GOP voters outnumber Democrats 2 to 1 in the Colorado Springs-based district, which has never sent a Democrat to Congress since it was created in 1972. Yet Republican Doug Lamborn and Democrat Jay Fawcett are neck-and-neck for the moment (with a large undecided group), according to a new Denver Post poll.

The race has its own peculiarities, such as retiring GOP incumbent Joel Hefley calling Lamborn’s primary campaign “sleazy,” but it may also be emblematic of what’s happening across the country this year.

Voters are unhappy with the ongoing war and violence in Iraq, with President Bush and with Republicans who control both houses of Congress and the White House. In fact, Republicans expect to lose at least seven House seats across the country this year, and fear they could lose as many as 30, according to a Washington Post analysis. The latter outcome would shift power back to Democrats for the first time since 1994.

In a USA Today poll released this week, Democrats had a 23-point lead over Republicans when voters were asked which party’s House candidate would get their vote – double the lead Republicans had a month before their 1994 takeover. It’s the largest Democratic advantage among registered voters since the post-Watergate years.

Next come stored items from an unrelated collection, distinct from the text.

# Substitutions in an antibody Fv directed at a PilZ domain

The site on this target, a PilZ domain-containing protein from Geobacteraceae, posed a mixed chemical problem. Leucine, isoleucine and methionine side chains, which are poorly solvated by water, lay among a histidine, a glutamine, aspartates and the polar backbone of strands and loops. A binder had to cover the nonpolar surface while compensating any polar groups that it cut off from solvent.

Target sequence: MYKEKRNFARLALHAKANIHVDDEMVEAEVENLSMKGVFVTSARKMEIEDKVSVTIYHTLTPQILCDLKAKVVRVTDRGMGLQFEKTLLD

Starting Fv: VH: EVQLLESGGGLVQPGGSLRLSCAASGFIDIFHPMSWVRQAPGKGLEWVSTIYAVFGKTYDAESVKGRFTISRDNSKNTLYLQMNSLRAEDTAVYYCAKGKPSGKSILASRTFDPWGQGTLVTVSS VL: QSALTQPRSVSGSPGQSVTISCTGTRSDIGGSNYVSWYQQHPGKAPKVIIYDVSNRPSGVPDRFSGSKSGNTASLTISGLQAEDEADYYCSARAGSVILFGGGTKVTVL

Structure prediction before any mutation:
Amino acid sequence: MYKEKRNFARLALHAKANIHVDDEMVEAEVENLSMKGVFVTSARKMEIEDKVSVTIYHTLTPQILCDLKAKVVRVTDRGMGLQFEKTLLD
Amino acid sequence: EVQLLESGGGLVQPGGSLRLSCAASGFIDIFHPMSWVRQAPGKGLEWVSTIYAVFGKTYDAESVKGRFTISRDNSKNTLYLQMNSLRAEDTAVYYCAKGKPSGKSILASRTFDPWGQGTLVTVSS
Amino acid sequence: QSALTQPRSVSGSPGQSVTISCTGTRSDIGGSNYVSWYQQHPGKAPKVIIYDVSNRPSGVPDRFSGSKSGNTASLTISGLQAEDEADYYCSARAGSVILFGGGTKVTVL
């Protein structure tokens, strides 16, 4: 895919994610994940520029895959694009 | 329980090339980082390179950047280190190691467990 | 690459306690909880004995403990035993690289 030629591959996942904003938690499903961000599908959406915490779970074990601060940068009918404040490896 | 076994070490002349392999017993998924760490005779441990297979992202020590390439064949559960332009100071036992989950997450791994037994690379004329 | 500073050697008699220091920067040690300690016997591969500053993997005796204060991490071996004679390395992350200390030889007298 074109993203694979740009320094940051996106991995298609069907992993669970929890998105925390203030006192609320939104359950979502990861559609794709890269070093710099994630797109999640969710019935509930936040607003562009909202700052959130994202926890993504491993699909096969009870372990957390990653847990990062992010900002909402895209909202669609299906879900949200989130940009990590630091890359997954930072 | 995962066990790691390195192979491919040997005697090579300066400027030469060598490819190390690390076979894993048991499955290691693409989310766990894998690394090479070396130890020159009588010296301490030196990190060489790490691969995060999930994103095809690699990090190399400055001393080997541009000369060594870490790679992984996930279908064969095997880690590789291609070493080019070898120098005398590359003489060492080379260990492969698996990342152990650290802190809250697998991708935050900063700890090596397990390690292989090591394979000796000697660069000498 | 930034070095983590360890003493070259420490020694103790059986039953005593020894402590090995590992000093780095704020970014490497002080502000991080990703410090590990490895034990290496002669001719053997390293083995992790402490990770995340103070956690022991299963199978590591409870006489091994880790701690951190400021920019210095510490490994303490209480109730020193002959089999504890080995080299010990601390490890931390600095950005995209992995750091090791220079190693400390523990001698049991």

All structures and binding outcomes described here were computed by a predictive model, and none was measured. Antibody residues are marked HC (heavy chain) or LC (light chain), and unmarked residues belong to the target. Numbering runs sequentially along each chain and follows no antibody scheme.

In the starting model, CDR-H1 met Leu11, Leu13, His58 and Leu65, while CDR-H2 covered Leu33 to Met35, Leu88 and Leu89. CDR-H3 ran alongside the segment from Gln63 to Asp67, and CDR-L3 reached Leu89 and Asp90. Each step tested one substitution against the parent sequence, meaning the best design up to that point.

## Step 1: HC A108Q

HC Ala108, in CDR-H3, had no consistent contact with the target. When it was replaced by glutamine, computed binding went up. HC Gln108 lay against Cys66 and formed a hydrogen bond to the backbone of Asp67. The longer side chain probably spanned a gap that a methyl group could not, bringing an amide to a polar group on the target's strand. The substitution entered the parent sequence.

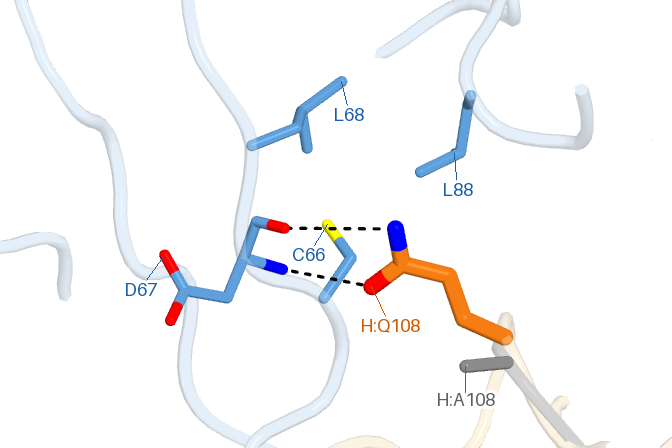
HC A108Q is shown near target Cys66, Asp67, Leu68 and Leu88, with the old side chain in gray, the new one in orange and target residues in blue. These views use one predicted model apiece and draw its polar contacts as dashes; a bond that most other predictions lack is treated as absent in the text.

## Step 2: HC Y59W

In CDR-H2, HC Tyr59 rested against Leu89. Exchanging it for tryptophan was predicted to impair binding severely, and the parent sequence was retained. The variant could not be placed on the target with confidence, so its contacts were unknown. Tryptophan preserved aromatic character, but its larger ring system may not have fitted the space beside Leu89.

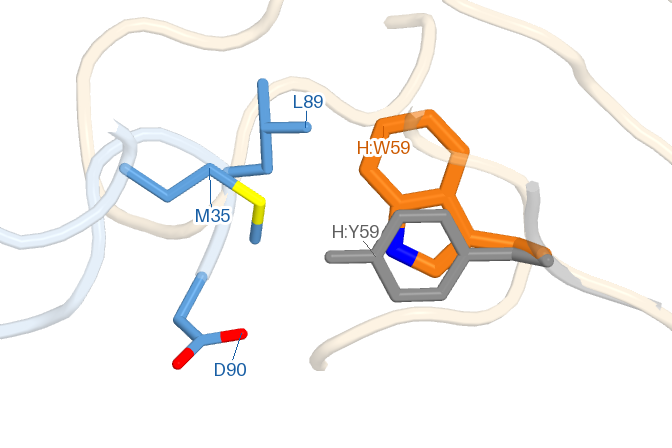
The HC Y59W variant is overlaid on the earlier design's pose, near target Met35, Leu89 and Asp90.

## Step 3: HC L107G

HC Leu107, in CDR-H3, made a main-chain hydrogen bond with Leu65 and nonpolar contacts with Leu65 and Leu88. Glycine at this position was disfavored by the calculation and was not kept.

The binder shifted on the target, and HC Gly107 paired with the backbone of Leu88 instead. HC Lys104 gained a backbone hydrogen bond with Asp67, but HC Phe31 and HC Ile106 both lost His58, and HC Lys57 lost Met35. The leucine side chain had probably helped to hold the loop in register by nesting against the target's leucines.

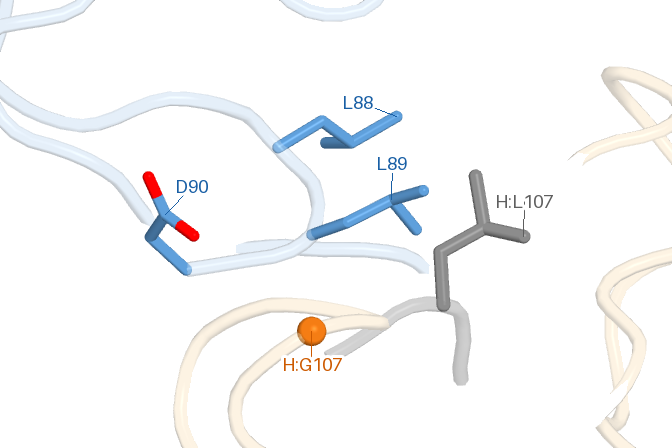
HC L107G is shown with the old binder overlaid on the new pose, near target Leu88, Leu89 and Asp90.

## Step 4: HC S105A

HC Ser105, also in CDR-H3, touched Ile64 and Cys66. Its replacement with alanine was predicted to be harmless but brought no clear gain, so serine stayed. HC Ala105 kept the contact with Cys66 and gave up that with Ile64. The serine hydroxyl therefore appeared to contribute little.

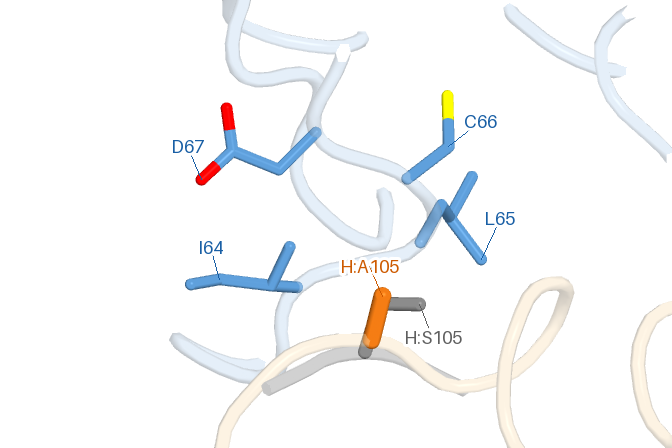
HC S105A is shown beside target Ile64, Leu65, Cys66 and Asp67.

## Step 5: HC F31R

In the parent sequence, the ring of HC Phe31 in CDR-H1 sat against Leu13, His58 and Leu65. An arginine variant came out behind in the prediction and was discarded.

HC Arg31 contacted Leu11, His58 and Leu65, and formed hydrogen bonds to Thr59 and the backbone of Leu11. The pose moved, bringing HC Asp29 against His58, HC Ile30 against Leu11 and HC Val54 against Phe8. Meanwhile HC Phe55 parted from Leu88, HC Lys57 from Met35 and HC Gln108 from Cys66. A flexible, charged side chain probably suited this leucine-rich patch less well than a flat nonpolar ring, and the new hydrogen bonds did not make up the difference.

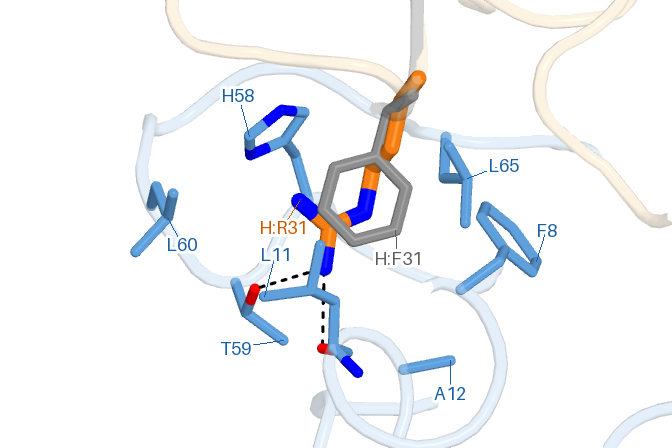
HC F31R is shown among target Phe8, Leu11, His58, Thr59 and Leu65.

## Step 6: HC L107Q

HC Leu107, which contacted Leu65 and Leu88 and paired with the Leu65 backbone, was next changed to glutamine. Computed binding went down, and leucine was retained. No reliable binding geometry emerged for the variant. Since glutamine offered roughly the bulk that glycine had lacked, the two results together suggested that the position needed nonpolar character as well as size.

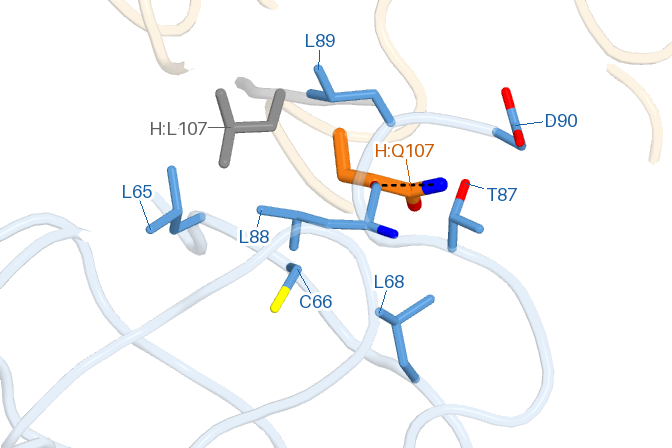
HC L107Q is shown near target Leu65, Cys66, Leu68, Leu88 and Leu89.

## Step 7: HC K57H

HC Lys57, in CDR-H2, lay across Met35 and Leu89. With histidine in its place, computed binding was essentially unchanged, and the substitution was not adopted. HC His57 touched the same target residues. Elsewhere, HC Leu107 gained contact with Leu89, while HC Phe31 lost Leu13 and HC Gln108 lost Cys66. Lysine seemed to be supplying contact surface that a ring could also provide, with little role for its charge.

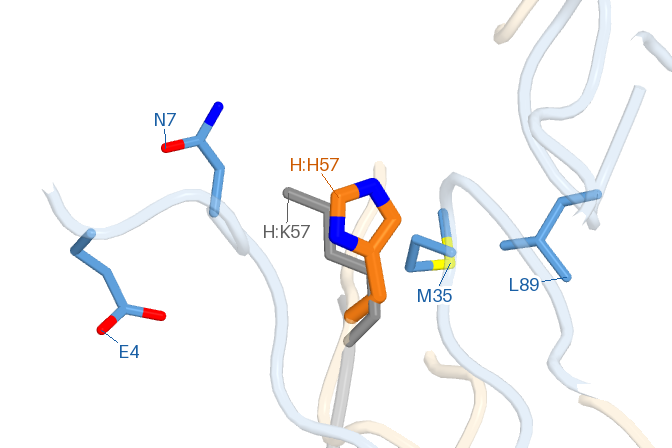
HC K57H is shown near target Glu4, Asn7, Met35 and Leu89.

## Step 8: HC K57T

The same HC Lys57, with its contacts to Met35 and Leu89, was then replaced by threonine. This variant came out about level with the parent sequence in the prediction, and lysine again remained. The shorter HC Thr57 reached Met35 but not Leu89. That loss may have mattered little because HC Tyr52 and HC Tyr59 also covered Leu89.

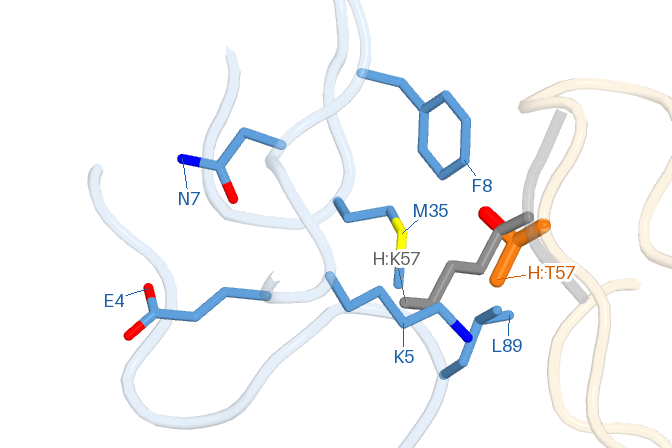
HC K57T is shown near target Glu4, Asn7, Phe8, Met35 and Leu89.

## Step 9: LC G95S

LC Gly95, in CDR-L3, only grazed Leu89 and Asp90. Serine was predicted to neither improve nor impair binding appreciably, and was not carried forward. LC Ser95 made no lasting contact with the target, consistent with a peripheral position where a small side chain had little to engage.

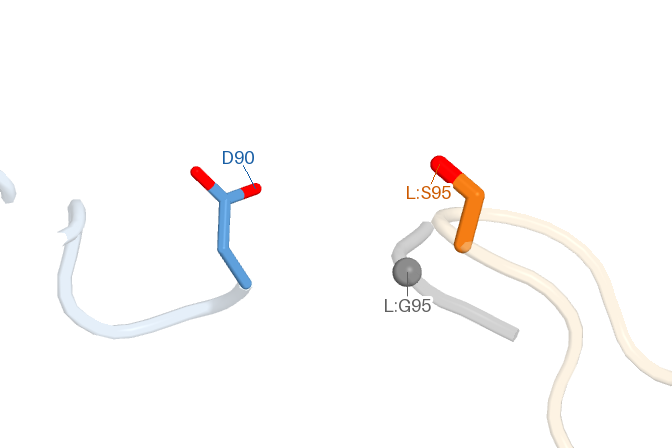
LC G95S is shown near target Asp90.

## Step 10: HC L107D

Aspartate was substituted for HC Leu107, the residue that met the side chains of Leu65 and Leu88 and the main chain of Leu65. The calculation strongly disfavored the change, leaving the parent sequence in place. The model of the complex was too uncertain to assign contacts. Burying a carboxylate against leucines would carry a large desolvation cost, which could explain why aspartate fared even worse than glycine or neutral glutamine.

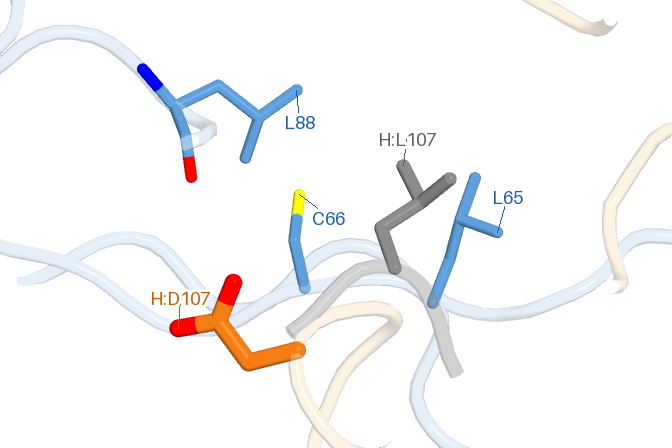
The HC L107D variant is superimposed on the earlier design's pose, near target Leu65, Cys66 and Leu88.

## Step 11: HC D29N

A similar ABC News/Washington Post poll shows Democrats with a 54-41 percent lead over Republicans when voters are asked the same generic question, which is used as more of a gauge of the national mood rather than a predictor of individual races.

Democrats also can find some comfort in one particular statistic from the USA Today poll: For the first time since the question was asked in 2002, Democrats did better than Republicans on who would best handle terrorism, 46 percent to 41 percent.

Republicans, now enmeshed in the scandal over former Congressman Mark Foley’s text messages to underage pages, have long hoped that worries about terrorism would push more voters into their camp.

Some Democrats are calling the Foley scandal a “tipping point” in their favor. “It’s the absolute crystallization for people of everything they dislike about Washington and congressional Republicans,” Democratic strategist Anita Dunn told USA Today.

It’s true that there is still time for events and electioneering to change voters’ minds. But with less than four weeks until Election Day, that time is rapidly dwindling. And in Colorado, absentee voting already has begun.